Post by Broomstick » 2015-03-24 08:22pm

Thanas wrote:Just two weeks ago the computer on another airbus malfunctioned and steered the plane almost into the ground with a rapid descent. Problem was faulty sensors because the supplier to airbus had cut costs, result was two sensors freezing, the plane thinking it was in a stall and trying to dive to recover airflow. The pilots could not recover the plane until they had manually shut down the computer by pulling switches. Scary thing.
By “freezing” do they mean “ceased functioning” or “literally covered with ice”? Also wonder if it had something to do with the pitot-static system, a known issue with the A-330 and part of what brought down Air France 447. I thought all of those were supposed to be updated by now... but maybe it was something else?

It's also an illustration of why human pilots are still useful, especially in emergencies.
Thanas wrote:No distress call was made by the pilot, according to french authorities.
Ah, I see – that's not quite how we would convey it in the US when ATC reports a plane missing/dropped off radar. Possible issues of language/wording but thanks for clearing that up.
Sea Skimmer wrote:On its own this loss of cockpit power shouldn't cause a crash, a couple very basic backup instruments and the controls still work on special backups, but it rather vastly increases the chances of say, hitting a mountain, while the crew tries to troubleshoot it and it kills all radio power too. Fix is automatic switch to the backup power bus for all systems instead of a manual one crews have trouble finding in the dark, but nobody has ever been able to figure out the root cause or causes why main power will randomly fail, and sometimes to only part of the systems which are all on the same master circuit without tripping intermediate breakers.
Both the modern Airbus and Boeing airliners have had complete power failures that nonetheless managed to land safely. While such failures are not a good thing, it is good that such airliners can survive such situations.

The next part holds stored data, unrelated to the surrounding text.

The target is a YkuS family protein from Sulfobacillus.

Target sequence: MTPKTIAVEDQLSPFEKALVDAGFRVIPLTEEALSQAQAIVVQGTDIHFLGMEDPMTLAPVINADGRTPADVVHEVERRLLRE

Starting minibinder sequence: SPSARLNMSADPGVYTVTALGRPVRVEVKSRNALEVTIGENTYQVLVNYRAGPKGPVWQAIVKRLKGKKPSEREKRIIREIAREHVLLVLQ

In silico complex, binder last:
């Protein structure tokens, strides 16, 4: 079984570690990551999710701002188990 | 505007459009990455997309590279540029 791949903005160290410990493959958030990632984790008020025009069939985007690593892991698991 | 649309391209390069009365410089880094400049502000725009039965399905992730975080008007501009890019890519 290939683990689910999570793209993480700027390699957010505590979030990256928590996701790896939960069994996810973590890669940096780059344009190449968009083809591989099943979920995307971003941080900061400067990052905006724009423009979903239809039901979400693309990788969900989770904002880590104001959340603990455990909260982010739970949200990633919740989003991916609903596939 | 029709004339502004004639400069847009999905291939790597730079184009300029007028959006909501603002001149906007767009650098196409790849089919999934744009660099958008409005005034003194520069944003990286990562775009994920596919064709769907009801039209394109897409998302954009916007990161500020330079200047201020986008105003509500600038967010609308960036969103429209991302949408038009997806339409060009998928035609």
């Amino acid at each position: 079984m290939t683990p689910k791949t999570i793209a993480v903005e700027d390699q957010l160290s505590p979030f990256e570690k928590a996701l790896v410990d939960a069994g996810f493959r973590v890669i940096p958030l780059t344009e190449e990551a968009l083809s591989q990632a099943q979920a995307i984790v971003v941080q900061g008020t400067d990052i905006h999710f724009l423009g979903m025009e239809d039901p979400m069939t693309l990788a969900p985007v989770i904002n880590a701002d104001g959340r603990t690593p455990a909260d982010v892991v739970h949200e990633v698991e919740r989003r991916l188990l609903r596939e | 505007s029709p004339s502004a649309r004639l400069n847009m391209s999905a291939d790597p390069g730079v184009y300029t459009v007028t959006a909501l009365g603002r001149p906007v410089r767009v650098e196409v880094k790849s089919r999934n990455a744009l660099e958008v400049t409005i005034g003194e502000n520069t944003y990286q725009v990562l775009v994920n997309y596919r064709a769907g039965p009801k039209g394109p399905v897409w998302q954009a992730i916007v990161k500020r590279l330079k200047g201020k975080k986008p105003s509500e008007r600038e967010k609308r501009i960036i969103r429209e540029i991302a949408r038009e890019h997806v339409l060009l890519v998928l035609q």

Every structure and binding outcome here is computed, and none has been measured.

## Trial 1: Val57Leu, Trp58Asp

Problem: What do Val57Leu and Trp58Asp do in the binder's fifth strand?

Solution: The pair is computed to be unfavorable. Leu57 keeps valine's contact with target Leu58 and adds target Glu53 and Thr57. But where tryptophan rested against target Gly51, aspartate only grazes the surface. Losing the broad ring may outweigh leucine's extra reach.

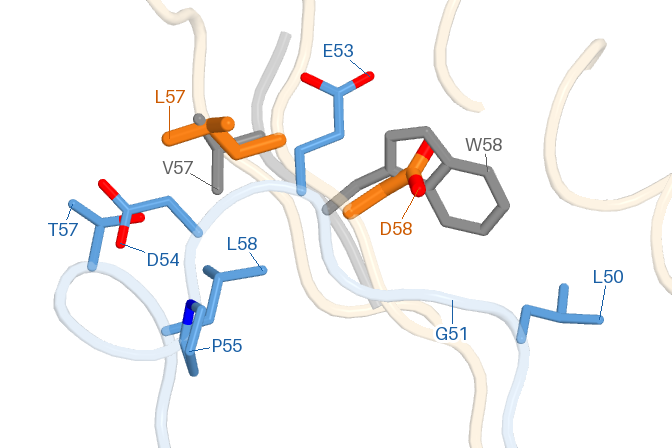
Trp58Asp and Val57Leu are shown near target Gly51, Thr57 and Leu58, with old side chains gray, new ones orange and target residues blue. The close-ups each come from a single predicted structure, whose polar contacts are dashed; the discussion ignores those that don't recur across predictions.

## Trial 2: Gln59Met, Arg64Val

Pilots do train for such a scenario (and they do complain about the poor positioning of the “steam gauge” backups and position locations) but it means that a power failure by itself does not automatically doom an airplane.

I'm still leaning towards machine failure here (which, yes, would include weird computer stuff)

Yes, finding the reason for an intermittent fault/failure can be a pain in the ass for something as complex as a modern airliner.
The Duchess of Zeon wrote:Violently steep descent lasting eight minutes was monitored by radar. There was never a distress signal from the aircraft according to that source; it was issued by air traffic control based on what they were witnessing on radar after they lost contact with the aircraft. The context is not clear on whether or not the loss of contact was a loss of communications with the pilots, loss of the transponder, or both. Sounds exactly the same as the AirAsia 8501 crash, but that happened in extremely severe weather, this crash did not.
Given the link and that information I'm actually not surprised the pilots said nothing during those 8 minutes – they were probably too busy trying to fly the airplane/get it under control/solve the problem.

As context: the standard rate of descent for an airplane (any airplane) is 500 per minute. During most of that 8 minute descent the airplane's rate of descent was between 3000 and 4000 feet per minute, 6-8 times the normal rate. No wonder ATC noticed something was wrong and declared an emergency.

On the other hand, that's not a free-fall totally out of control descent. 4000 feet/minute is about 73 kph. It's faster than you want to hit the ground, but nowhere near totally out of control. Airliners are capable of even faster descents than that if necessary and recovery from same as long as all the controls are working properly. The data on the link indicates that the peak rate of descent had occurred and the descent rate was decreasing, which again, makes me think the pilots had some sort of control though, obviously, not enough to prevent this crash.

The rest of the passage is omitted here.